Basically the exact epicenter. So, we lost students.
We lost teachers. We lost buildings. And I really thought
I was going to lose my mind. And what ends up happening
is that people, I guess, arrive for a reason. And Solmaz got in touch
with us and said, “I have something. And I want
to share this with you.” These 13 lessons. And overnight, it seemed, technology, education
merged for a moment. Films were translated and subtitled. Pamphlets and podcasts
and programs and people, by the way, who I have to say
are incredibly hi-res people – (Laughter) and one of the things
that we saw very quickly is that this earthquake where — this is a shrine parents
put up in the very area where we worked. This shrine had to stay because
the parents really wanted the school safe. Can you imagine all the things
going on in the world and the schools kill your kid? In a one-child-per-family
kind of setting? And so, what happened was that Solmaz accompanied me to China. We talked with the Bureau of Education,
who had asked us back. And the Bureau said, “Come back and teach
science and safety. It’ll bring the parents in.” But here’s the deal: Solmaz began to talk with – and showed the film about
the bulls and the mosquitos. And what happened was that we thought the guy
was gonna say at the Bureau, “Oh, this is China. That’s Tajikistan.
Tajikistan is a poor country. We’re a developed country.”

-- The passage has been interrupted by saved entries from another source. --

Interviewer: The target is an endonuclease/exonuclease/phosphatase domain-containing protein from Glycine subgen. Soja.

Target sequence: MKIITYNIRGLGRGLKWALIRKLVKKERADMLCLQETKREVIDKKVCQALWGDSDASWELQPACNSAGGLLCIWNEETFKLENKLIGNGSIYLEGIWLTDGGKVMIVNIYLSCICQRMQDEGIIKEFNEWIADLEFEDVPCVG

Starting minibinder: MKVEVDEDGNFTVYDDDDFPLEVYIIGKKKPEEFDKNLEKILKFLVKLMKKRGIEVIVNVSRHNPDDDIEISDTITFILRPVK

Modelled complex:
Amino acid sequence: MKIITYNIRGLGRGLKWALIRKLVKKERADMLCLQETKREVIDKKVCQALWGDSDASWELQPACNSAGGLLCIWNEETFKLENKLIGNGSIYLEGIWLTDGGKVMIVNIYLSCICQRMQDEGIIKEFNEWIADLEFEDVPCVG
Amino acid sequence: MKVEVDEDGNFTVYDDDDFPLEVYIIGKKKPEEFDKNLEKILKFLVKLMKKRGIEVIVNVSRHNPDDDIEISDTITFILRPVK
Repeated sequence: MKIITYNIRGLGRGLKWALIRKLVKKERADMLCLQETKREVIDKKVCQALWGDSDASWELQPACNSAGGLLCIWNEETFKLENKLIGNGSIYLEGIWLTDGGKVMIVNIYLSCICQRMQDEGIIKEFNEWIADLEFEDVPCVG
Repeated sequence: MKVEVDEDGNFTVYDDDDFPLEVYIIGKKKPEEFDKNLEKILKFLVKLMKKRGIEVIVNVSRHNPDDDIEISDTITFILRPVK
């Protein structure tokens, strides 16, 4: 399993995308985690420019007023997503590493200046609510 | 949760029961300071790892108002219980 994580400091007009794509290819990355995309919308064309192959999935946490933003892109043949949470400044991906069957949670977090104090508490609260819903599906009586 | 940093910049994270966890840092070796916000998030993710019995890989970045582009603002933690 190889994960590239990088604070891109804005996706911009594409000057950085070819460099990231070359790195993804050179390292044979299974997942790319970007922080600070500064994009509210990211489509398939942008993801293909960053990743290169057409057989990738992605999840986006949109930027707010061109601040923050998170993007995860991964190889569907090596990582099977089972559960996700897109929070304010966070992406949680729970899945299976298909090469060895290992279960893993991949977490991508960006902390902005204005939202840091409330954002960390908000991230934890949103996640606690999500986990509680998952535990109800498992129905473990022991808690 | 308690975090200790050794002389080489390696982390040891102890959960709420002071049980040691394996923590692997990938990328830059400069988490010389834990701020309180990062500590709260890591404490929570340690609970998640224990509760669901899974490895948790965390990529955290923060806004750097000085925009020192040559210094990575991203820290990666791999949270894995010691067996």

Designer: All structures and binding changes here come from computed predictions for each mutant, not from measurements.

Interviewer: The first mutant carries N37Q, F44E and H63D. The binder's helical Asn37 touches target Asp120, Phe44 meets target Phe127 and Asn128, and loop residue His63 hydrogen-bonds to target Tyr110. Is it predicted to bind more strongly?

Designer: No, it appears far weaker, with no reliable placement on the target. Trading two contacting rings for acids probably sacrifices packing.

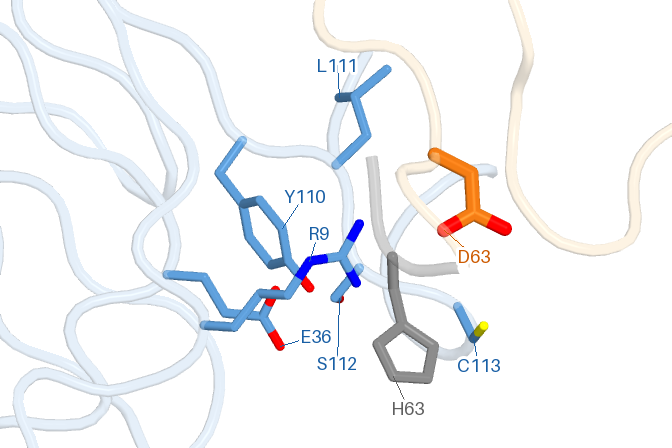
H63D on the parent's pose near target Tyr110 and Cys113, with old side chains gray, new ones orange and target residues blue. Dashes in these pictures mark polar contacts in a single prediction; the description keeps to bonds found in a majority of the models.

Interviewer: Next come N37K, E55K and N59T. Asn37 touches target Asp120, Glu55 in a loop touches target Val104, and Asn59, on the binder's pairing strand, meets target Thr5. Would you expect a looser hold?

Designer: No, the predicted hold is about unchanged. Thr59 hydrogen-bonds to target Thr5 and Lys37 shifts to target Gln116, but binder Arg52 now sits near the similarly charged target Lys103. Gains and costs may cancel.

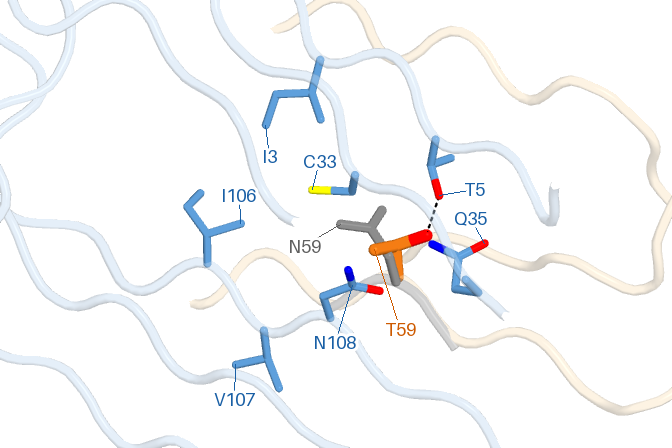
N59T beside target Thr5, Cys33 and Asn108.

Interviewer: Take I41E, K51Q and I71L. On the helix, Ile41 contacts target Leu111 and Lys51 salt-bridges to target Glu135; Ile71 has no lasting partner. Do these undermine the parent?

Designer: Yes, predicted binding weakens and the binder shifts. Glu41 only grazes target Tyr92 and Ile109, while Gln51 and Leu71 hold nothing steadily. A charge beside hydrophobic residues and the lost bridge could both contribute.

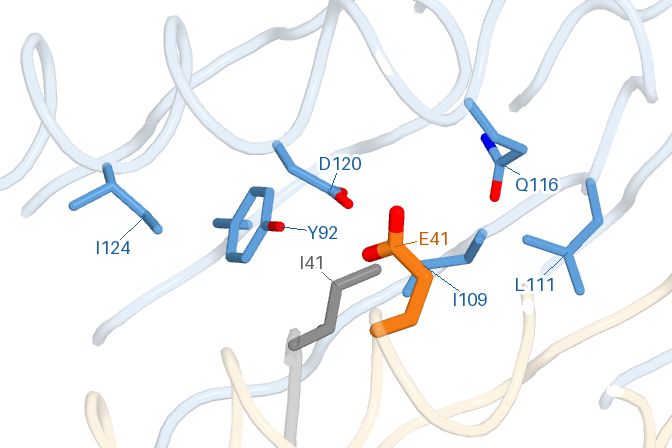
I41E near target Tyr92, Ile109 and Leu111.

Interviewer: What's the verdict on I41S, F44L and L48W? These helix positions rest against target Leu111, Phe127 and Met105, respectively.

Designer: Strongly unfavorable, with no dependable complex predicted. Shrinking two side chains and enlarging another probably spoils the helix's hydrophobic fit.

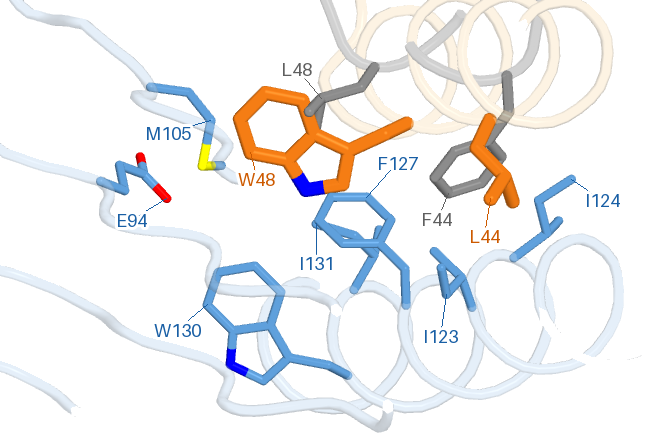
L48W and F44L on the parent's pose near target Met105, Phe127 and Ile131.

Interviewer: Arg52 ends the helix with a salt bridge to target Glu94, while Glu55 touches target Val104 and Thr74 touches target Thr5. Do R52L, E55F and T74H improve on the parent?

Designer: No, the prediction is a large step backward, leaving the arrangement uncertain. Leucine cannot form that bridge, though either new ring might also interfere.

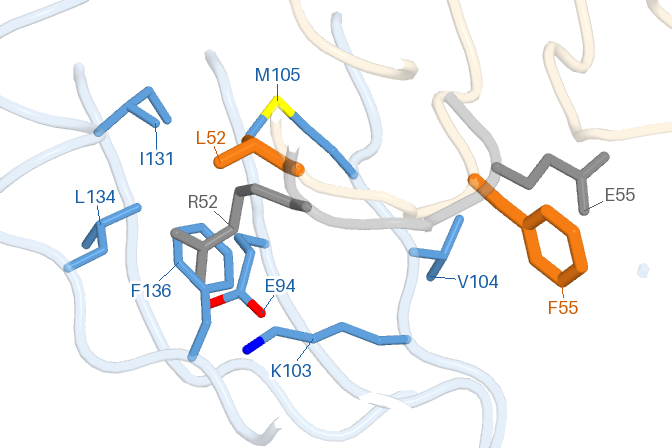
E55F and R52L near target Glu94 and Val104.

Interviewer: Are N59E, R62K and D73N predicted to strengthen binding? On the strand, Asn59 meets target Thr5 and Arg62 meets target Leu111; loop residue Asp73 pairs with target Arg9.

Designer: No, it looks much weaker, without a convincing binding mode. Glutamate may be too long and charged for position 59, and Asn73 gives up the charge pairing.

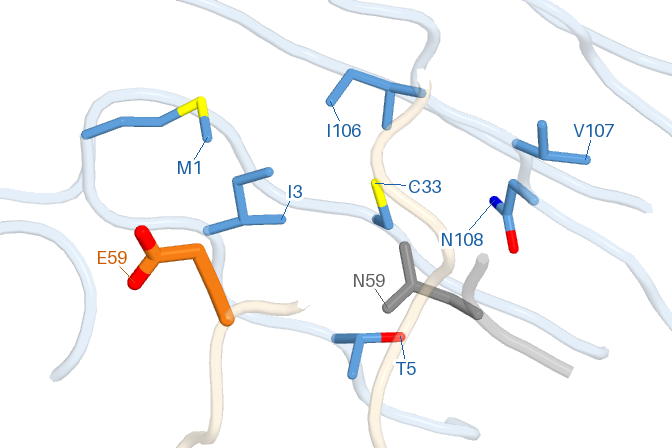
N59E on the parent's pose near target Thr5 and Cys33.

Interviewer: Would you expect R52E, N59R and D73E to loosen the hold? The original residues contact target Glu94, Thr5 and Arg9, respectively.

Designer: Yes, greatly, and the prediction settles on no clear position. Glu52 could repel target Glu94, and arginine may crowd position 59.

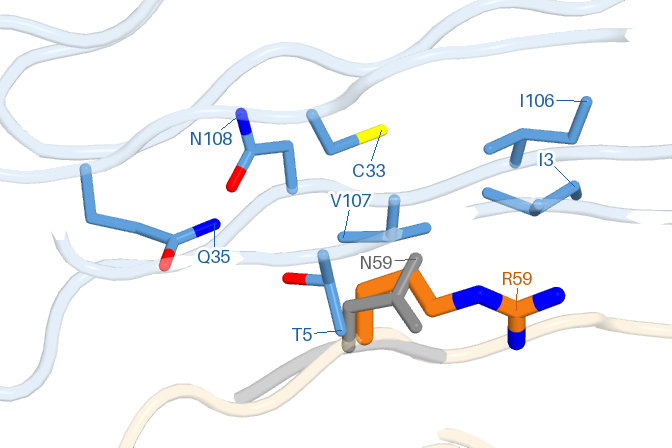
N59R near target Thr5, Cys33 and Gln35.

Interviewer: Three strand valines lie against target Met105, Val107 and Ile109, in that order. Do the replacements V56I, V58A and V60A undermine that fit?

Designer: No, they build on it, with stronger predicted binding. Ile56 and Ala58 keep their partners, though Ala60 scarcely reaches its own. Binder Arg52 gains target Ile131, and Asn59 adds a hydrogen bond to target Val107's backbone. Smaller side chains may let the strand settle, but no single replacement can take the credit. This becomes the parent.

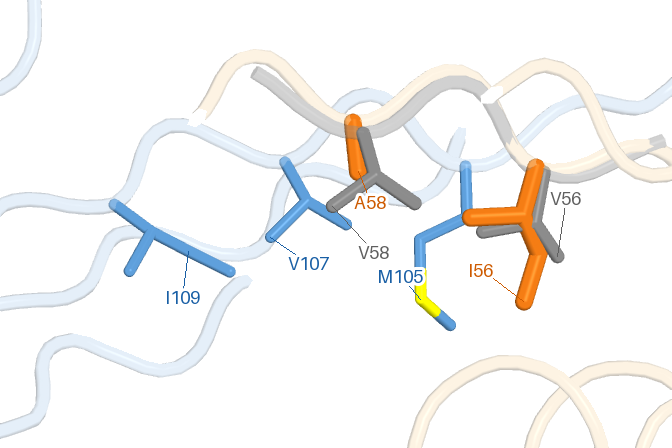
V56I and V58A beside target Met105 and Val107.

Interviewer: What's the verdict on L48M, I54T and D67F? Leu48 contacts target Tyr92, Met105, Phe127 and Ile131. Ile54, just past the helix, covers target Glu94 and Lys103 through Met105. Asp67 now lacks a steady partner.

He didn’t say that. He said, “I’ve not only learned something,
but I don’t feel alone anymore. Because this is happening
to someone else.” I’d like Solmaz to speak for herself. [Solmaz Mohadier] “Emergency education
here at Teachers Without Borders focuses on preparedness and planning. We taught a workshop in April 2009, and focused on earthquake science,
safety, and mitigation. And all of these concepts
were introduced through several interactive,
hands-on, inquiry-based lesson plans. We know emergency education
can save lives. We know very well that
even one retrofitted school can save thousands of lives. Teachers do have a voice. And, unfortunately,
their voices are not being heard.” Voices not being heard
is really troublesome. What ended up happening is,
voices are not heard in Haiti, where Purdue University
warned the government that there would be a 7.x earthquake.

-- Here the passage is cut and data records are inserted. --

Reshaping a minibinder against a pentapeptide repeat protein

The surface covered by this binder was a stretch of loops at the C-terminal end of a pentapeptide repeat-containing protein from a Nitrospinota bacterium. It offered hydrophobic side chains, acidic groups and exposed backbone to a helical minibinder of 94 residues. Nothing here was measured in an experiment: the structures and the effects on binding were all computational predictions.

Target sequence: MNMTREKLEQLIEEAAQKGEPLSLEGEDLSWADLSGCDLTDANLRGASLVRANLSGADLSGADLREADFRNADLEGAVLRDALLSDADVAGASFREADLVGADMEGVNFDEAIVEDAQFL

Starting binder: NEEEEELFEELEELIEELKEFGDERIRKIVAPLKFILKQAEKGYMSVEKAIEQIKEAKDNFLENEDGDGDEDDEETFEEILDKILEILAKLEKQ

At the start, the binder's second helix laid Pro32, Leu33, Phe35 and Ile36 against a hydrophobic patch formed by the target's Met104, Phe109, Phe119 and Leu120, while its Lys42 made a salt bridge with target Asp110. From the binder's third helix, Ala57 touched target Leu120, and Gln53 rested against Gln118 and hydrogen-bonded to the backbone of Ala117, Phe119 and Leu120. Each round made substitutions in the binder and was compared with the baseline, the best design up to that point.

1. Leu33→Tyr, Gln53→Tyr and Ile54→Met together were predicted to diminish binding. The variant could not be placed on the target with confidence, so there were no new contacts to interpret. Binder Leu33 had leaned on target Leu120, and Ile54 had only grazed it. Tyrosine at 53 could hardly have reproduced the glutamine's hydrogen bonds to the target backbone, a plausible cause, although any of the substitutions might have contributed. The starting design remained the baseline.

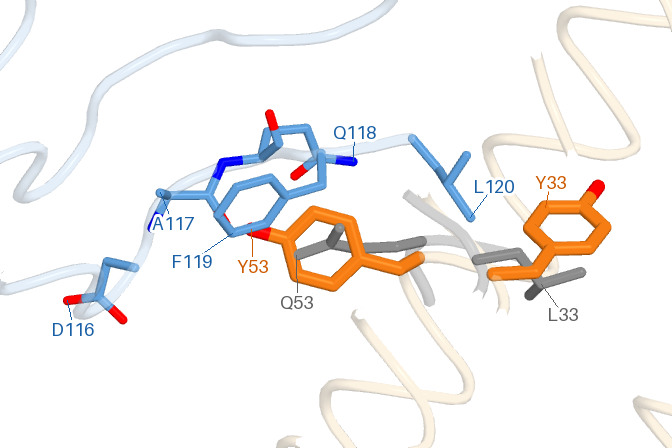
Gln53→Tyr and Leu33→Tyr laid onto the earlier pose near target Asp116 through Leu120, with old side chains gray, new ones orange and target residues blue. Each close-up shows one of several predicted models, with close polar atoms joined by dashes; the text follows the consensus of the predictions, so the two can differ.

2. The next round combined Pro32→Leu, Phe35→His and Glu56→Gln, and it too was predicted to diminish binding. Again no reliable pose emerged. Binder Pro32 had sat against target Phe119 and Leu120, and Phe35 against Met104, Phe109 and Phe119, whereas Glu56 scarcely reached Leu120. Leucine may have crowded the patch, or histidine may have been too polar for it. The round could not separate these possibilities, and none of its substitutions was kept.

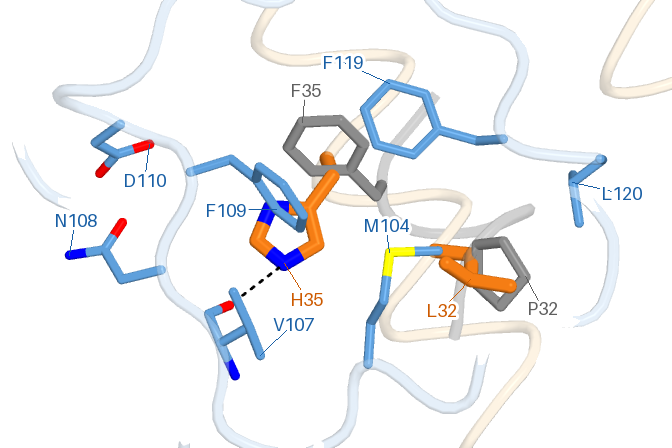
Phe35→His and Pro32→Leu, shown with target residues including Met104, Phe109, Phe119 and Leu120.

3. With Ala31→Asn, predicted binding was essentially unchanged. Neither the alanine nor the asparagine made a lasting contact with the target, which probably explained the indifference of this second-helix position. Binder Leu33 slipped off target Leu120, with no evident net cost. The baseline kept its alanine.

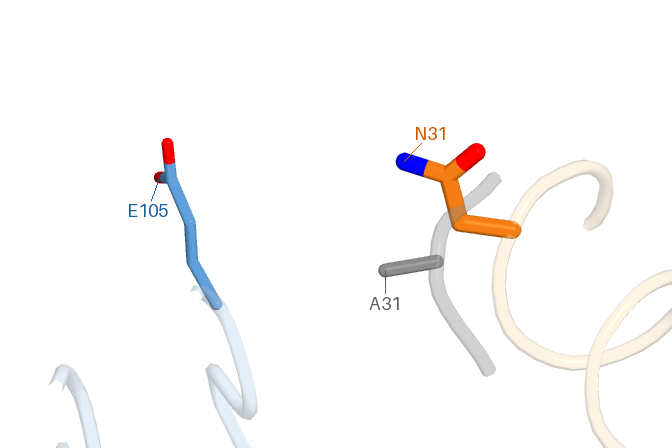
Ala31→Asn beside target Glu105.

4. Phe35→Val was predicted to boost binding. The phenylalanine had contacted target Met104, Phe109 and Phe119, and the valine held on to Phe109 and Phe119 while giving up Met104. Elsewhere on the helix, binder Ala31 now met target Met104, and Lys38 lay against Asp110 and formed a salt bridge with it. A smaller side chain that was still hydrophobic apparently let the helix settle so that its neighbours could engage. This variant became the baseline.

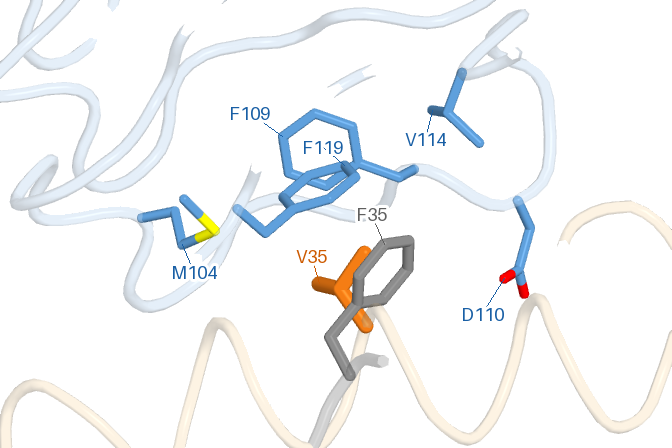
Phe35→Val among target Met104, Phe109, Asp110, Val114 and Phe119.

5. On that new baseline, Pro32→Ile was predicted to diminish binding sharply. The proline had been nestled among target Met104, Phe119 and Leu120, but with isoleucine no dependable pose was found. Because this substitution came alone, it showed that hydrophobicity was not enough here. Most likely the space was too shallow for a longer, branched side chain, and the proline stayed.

It was a 7.2 earthquake. It was a shallow earthquake,
13 miles under the surface of the earth. And a perfect storm, really,
because you had shoddy construction in a densely populated area. And then you had a people who, when there’s a civil disturbance
of any kind, — a national or a natural disaster — their instinctual and
immediate response is to run indoors. So, that’s how they died.
I didn’t know what to do, once again. Felt alone, myself. And so here’s an interesting story,
bringing it back to Denver, is that my daughter
is in the audience here and is a teacher in Denver. At the Florida Pitt Waller school. And she’s preparing her lessons
about the geological formations – the Colorado Student
Assessment Program. And she doesn’t know what to do. There are two Haitian kids in her class. They’re frantically looking
for any signs of life from home. The rest of the kids in the class are completely freaked out about this. What ended up happening is that once again, the call went out. Now, French and Creole
and posters and podcasts and programs and people,
working in Haiti. This is the kind of collective experience about something that was inspired
in Iran and conceived in Kashmir and tested in Tajikistan,
and re-engineered in China. Made available for Haiti.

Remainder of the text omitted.